I really do not believe that Morale should work anything like the way they set it up. The biggest factor that affects the unity factor -- which is how Stardock is describing Morale = "patriotism" -- is communication. Which for a high-tech civilization is at least as fast as the fastest ships in the empire's Navy. With a good possibility of eventually creating an instantaneous comm network that connects the planets farthest from each other.

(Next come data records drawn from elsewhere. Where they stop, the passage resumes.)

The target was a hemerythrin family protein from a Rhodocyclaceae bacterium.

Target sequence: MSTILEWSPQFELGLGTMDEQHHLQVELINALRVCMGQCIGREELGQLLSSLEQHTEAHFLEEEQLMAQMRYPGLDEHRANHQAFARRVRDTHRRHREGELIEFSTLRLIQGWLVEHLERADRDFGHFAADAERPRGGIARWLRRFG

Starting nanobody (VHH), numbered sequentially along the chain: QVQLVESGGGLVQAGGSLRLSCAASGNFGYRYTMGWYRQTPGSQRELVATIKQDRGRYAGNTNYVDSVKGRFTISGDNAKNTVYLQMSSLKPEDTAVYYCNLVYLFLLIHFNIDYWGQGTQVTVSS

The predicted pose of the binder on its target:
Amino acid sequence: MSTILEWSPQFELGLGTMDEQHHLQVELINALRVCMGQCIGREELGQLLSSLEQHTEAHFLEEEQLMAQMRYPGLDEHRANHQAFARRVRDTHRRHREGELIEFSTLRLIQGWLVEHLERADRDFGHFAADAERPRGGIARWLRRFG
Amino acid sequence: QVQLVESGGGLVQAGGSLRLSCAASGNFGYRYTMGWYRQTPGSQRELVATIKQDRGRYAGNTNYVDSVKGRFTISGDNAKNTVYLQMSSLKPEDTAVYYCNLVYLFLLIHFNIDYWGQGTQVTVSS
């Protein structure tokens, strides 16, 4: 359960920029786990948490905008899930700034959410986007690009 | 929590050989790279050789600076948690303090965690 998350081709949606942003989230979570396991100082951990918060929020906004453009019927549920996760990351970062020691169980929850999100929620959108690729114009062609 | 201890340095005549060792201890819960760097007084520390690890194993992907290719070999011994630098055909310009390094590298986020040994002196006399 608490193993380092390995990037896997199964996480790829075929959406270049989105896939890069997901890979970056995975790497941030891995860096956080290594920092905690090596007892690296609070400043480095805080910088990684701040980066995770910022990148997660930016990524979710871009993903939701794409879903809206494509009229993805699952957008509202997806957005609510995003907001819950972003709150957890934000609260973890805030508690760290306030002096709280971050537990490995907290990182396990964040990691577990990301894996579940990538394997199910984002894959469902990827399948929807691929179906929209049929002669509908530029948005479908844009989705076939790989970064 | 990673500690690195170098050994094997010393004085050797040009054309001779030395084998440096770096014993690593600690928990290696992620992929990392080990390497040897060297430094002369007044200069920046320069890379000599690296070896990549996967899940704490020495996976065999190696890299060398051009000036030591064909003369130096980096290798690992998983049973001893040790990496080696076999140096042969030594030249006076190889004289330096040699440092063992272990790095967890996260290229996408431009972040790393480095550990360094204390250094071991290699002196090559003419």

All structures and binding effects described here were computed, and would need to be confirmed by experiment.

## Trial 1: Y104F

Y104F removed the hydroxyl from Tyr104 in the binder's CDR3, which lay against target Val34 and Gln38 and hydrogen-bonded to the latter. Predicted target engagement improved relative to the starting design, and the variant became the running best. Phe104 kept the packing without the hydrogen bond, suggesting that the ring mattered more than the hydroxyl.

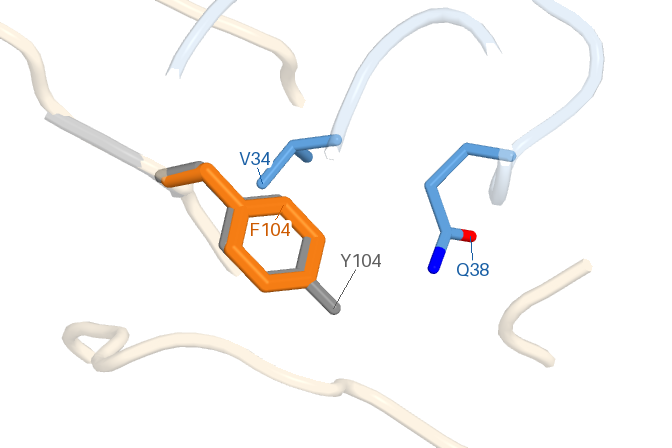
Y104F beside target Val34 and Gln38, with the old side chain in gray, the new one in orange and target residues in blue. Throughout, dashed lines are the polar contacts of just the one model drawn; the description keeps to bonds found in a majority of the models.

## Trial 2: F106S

Think of it this way: Take the British empire or the United States as it sprawled across North America. Despite communications that could take weeks to get a message from coast to coast, or from India to the Home Office in London. Despite that comm lag, citizens at the extreme ends nonetheless came to think of themselves as being citizens of the Empire. Proud to be British whether in London, South Africa, India, Hong Kong, et al. Or citizens in Portland, ME or Portland, OR, or Anchorage, AK or even in Puerto Rico ALL thought of themselves as "Americans" first and foremost. Where's the Morale hit in that where the individual citizens are obviously tiny little outposts of Empire, scattered across vast distances?
The real Morale adjustments generally came from 1) events that were so significant as to be of interest across the entire empire. ("Remember the Alamo!", "Remember the Maine!", "Remember the Lusitania!", "Remember Pearl Harbor!", etc.) And 2) unpopular governmental policies that affect specific citizens. ("No taxation without representation!") In the case of GC3, such events would be pursuing an unpopular war, winning or losing significant battles, bread-and-circuses, advances in propaganda/brainwashing, etc.
Given instantaneous or near-instantaneous communications, I see no reason why an honest-to-goodness star empire couldn't span 10,000 colonies. But using GC3's Morale formulas, getting past 200 would be effectively impossible without the whole system falling to pieces.